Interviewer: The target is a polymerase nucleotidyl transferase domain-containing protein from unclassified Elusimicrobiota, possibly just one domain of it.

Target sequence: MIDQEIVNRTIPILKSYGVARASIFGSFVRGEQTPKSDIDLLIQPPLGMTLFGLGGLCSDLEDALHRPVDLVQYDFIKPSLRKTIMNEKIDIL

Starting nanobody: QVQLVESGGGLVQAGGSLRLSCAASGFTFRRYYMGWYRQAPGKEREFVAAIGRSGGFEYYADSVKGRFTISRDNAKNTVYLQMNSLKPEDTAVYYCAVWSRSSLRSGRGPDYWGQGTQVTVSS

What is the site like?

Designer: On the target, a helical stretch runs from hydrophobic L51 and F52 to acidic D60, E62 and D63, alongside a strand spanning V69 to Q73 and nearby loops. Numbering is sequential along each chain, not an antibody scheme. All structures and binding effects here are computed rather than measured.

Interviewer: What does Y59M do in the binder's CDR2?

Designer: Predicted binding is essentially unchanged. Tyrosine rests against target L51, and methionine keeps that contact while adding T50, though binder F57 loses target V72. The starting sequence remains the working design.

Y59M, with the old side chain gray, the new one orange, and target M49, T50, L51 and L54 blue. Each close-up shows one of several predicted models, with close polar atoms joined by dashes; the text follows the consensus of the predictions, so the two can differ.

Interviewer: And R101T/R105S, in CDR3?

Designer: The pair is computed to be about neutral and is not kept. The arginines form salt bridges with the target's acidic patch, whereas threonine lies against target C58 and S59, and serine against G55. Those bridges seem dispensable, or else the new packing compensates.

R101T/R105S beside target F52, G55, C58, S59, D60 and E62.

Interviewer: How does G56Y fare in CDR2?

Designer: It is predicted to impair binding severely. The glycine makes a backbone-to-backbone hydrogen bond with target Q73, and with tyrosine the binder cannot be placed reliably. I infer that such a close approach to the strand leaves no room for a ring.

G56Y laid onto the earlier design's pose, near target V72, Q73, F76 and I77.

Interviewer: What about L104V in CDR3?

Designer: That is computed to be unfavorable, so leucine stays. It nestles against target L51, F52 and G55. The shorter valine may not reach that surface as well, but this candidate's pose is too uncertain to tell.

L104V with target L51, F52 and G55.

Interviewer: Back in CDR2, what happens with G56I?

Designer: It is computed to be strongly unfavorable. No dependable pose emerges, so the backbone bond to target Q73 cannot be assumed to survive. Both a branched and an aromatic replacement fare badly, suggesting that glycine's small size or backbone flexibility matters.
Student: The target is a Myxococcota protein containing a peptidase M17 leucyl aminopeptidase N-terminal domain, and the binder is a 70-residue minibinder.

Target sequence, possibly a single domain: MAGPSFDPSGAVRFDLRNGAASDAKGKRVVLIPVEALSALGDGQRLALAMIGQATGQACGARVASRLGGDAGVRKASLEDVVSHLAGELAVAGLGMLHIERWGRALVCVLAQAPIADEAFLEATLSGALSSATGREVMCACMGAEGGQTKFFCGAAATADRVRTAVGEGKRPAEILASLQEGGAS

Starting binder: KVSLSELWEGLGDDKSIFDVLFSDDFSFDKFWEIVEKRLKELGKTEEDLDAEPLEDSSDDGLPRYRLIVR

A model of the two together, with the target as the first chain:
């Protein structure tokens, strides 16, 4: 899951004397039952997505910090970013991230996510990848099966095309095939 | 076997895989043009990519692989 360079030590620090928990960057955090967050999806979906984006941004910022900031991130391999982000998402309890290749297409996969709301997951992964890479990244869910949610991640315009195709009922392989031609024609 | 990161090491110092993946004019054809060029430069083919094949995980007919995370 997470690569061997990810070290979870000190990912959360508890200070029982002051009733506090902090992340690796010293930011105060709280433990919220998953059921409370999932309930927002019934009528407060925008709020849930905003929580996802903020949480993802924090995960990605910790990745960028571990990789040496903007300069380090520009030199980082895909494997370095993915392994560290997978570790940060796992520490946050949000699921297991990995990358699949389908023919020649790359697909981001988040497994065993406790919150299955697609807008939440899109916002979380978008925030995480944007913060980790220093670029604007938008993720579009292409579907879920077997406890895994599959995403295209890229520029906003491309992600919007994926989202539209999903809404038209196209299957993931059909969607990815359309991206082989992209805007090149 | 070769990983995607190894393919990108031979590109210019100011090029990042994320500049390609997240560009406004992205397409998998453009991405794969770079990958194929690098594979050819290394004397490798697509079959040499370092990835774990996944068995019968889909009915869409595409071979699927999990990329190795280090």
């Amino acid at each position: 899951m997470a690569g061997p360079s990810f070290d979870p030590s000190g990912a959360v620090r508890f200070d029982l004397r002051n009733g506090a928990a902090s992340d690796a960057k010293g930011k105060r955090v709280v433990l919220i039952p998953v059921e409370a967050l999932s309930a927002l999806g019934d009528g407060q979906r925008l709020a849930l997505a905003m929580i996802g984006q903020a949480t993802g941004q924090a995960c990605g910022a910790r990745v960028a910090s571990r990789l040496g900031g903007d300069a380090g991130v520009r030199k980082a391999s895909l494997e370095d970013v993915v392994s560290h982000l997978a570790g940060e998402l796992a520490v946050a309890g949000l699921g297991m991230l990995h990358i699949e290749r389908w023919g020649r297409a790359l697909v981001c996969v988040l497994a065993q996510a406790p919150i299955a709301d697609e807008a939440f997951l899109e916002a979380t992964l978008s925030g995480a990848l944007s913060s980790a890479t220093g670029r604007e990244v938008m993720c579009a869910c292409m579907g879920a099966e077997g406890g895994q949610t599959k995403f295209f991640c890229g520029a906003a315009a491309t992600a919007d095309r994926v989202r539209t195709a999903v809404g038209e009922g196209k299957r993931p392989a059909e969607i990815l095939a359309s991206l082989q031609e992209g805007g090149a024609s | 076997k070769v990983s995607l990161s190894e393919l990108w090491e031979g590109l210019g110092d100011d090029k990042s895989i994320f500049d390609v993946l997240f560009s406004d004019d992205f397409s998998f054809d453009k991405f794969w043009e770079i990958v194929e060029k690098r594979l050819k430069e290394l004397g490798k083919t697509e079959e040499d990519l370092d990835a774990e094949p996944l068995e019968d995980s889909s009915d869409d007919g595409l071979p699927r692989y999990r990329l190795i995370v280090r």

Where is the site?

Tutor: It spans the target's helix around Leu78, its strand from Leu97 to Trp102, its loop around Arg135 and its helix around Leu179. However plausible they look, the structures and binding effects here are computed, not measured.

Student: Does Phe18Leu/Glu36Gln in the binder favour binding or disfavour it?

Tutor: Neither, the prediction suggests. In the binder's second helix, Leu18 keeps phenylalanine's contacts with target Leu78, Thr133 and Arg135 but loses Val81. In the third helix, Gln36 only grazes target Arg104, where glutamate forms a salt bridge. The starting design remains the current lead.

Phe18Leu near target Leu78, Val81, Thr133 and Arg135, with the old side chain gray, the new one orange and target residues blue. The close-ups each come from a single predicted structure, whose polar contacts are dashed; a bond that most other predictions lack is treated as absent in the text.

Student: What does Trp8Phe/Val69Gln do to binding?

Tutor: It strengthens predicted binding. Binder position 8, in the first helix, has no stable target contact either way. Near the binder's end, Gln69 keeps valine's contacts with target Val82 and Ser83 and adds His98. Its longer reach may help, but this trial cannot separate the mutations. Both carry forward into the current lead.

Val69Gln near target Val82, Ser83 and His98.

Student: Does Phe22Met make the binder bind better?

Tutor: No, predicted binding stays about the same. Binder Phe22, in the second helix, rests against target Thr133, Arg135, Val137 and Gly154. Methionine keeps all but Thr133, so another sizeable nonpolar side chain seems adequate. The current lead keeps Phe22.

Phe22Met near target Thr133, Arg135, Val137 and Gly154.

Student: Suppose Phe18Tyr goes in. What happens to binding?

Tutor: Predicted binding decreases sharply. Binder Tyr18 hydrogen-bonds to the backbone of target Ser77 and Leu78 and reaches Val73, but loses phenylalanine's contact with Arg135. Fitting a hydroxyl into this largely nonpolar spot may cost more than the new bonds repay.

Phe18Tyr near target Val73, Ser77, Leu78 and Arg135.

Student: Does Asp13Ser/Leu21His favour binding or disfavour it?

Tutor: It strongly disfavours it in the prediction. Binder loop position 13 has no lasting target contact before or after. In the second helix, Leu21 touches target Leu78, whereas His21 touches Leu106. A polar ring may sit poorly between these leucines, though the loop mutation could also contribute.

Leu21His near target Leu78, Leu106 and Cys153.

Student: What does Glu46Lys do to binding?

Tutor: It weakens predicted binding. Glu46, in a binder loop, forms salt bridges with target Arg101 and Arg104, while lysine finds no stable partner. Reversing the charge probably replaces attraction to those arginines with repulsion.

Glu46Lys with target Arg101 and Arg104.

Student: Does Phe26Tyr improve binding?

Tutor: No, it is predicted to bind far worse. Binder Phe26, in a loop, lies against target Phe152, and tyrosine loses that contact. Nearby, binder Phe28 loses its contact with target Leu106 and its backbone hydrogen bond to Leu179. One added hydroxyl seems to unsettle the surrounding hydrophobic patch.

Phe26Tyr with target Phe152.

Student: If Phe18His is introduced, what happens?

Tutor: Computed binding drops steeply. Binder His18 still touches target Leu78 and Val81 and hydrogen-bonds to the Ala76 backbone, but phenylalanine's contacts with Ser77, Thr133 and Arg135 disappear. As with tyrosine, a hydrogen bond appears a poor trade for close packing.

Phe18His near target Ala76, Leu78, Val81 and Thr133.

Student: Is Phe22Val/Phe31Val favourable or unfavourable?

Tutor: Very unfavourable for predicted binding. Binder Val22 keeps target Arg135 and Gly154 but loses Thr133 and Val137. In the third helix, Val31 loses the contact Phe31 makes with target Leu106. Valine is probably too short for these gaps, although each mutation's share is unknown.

» PROBLEM TO SOLVE:
Would you copy out each line of the records above where the word "touches" occurs?

» WRITTEN ANSWER:
Tutor: It strongly disfavours it in the prediction. Binder loop position 13 has no lasting target contact before or after. In the second helix, Leu21 touches target Leu78, whereas His21 touches Leu106. A polar ring may sit poorly between these leucines, though the loop mutation could also contribute.
Tutor: Computed binding drops steeply. Binder His18 still touches target Leu78 and Val81 and hydrogen-bonds to the Ala76 backbone, but phenylalanine's contacts with Ser77, Thr133 and Arg135 disappear. As with tyrosine, a hydrogen bond appears a poor trade for close packing.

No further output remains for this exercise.